全身が跳ね上がる。でも、もう痛くもなんともないよ。だってねえ、私は怒ってるんだよ。怒ってるんだよ。もう、本当に、本当にさあ!!!
「う……うさあい……うるさあい……タマ……っちは……私の……」
母が死んで。私が、怖くて動けなかった時。タマっちが、犯人を倒してくれた。タマっちは、私の王子さま。救世主で、ヒーローなんだ。それなのにさあ。それなのに、お前たちは、お前たちはさあ、何をしようとしてるんだよ!!!
「あの日から……私は、怒ってばっかり……それなのに、まだ怒らせるつもりなの……本当に、本当にさあ……」
矢を天へと放り投げた。雷撃がそこに吸われていく。
確認せずに走った。矢をまた握った。
立ちはだかる紅黒の怪物。
「死んでよ」
跳んだ。掴んだ。突き刺した。崩れていく。弱い。
そのままサソリ型の元へと突き進む。紅の矢の雨を感覚で避けた。タマっち。もう大丈夫。

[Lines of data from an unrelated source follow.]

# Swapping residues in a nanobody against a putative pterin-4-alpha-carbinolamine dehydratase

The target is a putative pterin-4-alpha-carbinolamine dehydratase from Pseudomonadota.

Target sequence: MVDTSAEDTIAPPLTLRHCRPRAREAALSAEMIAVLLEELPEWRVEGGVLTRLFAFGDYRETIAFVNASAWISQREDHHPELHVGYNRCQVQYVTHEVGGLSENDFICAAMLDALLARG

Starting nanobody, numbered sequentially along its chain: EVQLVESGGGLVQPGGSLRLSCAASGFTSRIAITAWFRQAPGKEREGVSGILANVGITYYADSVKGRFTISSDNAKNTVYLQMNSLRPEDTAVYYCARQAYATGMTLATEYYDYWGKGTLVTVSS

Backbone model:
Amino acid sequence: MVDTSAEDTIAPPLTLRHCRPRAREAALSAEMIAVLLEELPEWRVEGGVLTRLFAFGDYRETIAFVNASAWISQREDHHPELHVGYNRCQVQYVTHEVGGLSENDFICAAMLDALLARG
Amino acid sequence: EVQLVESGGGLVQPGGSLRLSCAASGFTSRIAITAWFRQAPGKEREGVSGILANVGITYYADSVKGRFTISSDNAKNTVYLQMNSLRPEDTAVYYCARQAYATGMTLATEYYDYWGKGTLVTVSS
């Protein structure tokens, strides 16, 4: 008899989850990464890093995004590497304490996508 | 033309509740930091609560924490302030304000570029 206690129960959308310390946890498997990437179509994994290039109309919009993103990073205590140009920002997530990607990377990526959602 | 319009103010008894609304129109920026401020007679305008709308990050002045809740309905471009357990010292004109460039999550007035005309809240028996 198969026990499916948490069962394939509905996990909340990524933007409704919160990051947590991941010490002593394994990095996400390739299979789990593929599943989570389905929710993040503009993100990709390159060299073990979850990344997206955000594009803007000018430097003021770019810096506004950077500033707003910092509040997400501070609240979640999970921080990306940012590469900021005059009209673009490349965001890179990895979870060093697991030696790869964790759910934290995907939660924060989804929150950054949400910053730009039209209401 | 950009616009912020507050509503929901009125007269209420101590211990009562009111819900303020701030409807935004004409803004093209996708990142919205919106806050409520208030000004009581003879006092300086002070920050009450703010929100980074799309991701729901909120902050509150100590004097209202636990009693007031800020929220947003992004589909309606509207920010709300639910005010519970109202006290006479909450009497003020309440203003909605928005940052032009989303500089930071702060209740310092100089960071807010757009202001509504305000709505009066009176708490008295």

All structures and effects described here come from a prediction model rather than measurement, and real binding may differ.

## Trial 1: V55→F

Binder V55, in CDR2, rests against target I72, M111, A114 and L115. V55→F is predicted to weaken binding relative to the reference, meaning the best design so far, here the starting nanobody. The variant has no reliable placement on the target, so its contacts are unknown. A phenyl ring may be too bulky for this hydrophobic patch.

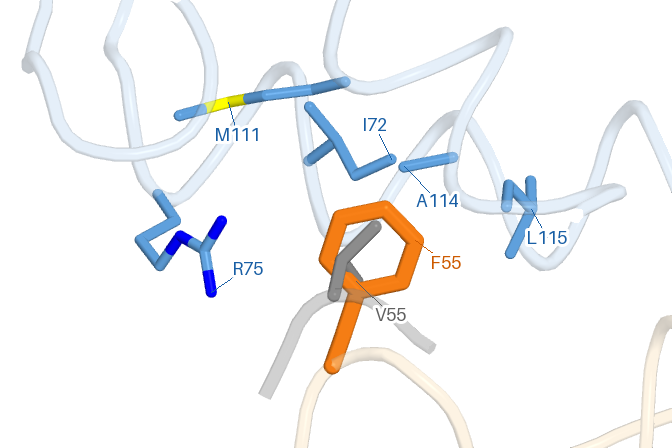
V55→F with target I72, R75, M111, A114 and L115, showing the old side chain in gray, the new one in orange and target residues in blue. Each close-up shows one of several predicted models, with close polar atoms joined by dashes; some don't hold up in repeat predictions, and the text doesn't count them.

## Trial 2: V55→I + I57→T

尾の軌道が変わる。私に狙いを変えたみたい。数珠繋ぎになった尾で、私を殴りつけるつもりだ。
でもそんな単調な攻撃、当たるわけな──
「え」
身体が、止まった。
ああ、そっか。
神様の、くそやろー。
「──」
身体が吹き飛んでいる気がする。
ああ、でももうそんなのどうでもいいよ。
腐った世界、救われない私、助けてくれない神様。
私はこれから殺される。ああ、殺されてあげるよ。
でも呪うよ。呪い殺すよ。化物どもも、その親玉も、どうにもならないこの世界ごと。
呪ってやる。消えてしまえばいい。何もかも。許さない。殺してやる。この世界が滅ぶまで、何度でも、何度でも──
*
私は、何のために戦っていたのだろう。
この世界を救うためだ。
でもなぜ、世界を救いたいと思ったんだろう。
贖罪?
いや……刀を取る理由が欲しかっただけだ。
私は、幼少期から刀と共にあった。
刀を持つ理由を知る前から、刀を握っていた。
だから、刀が無いと不安だった。
刀があれば、不安も、迷いも、断ち切れると思っていたのかもしれない。
──利己的だ。
己が抱える闇と、その種と、そして、自分を案じる人々と向き合うことをせず、ただ、救いの道に縋った。
私に、刀を握る資格はない。
私が世界を救うなど、あまりにも不遜だった。
──どうでもいいじゃないか──
どうでも、いい?
──私はそなたを救うことができる。そなたは私を使うことができる。ただそれだけの話じゃないか──
お前は、これでいいと思うのか?
──ああ、そのままでいい。神剣生大刀の名において、そなたを赦そう──
*
根の世界。化物は七体。土井球子、伊予島杏、共に戦闘不能。死を待つ二人。しかし──
「神剣・生大刀。今ここに、その威を示し給へ」
一振りの神風が吹く。
なんのことはない、ただの演武。しかしそれは正しく神の舞いであった。
殺人器と謳われた神代の戦士たち。ただし所詮は対人兵器に過ぎない。
今の乃木若葉には、偏に風の前の塵に同じ。
鎌鼬が円状に流れ、それは殺人器の群れを芥へと変えた。わずか数秒の出来事だった。
静寂が訪れる。回復した二人が見たのは、根の世界で刀を納める、武神の姿だった。